Every state extends insurance carriers the right to cancel a newly-written policy during the first days of the policy period. This is commonly known as the new policy “underwriting period.”
An underwriting period allows the insurance carrier time to inspect the property and its operations to assure that what was presented in the applications is, in fact, representative of the risk they are insuring. Also, underwriting data not available prior to the coverage effective date may become available during this period.
(Note: The underwriting period applies to newly written policies only, not renewals. Here is a chart providing underwriting period information for each state and the District of Columbia.)
Although every state extends a new policy underwriting period, the applicability, limitations, notification requirements and allowed length of the underwriting review vary greatly.
Forty-four states and the District of Columbia extend a specified underwriting period to all property and casualty (P&C) lines of coverage and policies. The remaining six states limit the underwriting period’s applicability to only certain types of coverage or policies:
- Four states limit the applicability of the underwriting period to only auto policies;
- One state extends applicability of the underwriting period to both homeowners and auto policies; and
- One state makes the underwriting period applicable to only auto, homeowners and medical malpractice policies.
In states where applicability of the underwriting period is limited to certain lines, the mid-term cancellation statutes are very permissive compared to states that allow the underwriting period to apply to all P&C coverages. To illustrate the point, in states where the underwriting period extends to all P&C lines, a mid-term cancellation beyond the specified underwriting period is allowed only if certain conditions are met (such as a material change in risk or material misrepresentation).
Conversely, in states where applicability of the underwriting period is limited to the auto and/or homeowners lines, mid-term cancellations are allowed without major limitations placed on the insurance carrier. Generally, carriers in these states only have to provide a valid underwriting reason to cancel a policy mid-term. There is no list of acceptable reasons, just the requirement that the insurer’s desire to cancel the policy relates to the carrier’s underwriting guidelines and acceptability of the insured.
Length of Underwriting Period
A 60-day underwriting period is by far the most common among the states. Thirty-eight states allow a 60 day new policy underwriting period. The shortest allowed is 30 days (Washington D.C.) and the longest is 120 days (South Carolina).
Several states apply multiple underwriting periods based on the line of business.
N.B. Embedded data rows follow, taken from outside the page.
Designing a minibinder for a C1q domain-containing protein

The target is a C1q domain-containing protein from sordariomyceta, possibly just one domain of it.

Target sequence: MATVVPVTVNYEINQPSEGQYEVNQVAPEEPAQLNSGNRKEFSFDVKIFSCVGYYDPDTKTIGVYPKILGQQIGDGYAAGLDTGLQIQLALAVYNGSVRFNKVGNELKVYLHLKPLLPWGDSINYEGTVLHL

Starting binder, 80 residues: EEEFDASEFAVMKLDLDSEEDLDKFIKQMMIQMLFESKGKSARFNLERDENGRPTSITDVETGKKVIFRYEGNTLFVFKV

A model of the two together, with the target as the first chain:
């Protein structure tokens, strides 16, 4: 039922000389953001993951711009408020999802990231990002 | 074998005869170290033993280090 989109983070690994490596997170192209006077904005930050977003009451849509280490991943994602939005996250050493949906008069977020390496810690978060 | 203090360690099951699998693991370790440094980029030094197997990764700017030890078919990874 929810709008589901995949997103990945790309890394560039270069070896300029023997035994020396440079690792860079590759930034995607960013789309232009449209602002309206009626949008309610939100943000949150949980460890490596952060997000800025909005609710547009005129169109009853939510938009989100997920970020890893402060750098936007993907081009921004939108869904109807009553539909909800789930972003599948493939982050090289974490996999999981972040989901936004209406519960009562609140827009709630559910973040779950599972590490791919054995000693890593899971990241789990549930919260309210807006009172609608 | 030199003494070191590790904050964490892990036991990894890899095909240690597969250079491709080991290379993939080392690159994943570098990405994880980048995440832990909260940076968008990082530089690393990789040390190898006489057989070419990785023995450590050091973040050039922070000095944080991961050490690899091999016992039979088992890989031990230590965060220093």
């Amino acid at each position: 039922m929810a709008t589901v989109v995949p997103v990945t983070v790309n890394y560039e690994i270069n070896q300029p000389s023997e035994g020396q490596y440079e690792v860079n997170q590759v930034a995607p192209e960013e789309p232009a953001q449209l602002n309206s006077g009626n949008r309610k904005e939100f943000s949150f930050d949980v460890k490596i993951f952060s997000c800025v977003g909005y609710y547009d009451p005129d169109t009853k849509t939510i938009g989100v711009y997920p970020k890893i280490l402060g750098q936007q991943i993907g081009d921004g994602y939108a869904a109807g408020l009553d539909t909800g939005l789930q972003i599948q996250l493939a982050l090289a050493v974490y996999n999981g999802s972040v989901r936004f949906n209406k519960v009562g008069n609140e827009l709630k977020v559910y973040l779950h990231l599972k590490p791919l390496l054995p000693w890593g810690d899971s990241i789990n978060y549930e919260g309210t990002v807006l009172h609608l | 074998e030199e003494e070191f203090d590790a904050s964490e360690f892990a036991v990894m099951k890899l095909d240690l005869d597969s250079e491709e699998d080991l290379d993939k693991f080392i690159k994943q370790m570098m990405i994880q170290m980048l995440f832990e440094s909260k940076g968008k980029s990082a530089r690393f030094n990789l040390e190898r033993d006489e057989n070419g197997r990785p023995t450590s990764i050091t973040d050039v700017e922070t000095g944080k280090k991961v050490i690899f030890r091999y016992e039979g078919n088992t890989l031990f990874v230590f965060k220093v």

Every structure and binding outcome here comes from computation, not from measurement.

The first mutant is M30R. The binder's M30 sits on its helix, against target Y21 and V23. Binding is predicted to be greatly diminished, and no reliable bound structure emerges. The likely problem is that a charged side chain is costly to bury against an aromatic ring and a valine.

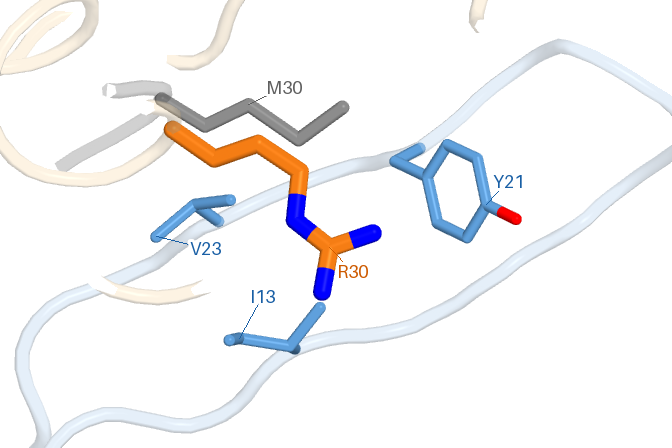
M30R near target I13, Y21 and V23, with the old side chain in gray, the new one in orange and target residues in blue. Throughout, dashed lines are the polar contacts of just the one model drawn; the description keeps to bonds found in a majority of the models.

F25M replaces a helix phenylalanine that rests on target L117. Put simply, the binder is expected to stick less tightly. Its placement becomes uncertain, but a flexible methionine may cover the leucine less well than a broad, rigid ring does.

Examples include:
- Arkansas: Auto – 60 days; 90 days for property (related to arson questionnaire);
- Colorado: Auto and Medical Malpractice– 60 days; Homeowners – 30 days;
- Indiana: All lines (except Homeowners and Auto) – 90 days; Homeowners and auto – 60 days;
- Minnesota: All lines (except Homeowners) – 90 days; Homeowners – 60 days;
- South Carolina: All lines (except Auto) – 120 days; Auto – 90 days;
- Texas: All lines (except Homeowners/Farmowners and coverage on governmental operations) – 90 days; Homeowners/Farmowners and coverage on governmental operations – 90 days; and
- Virginia: Homeowners – 90 days; Auto – 60 days.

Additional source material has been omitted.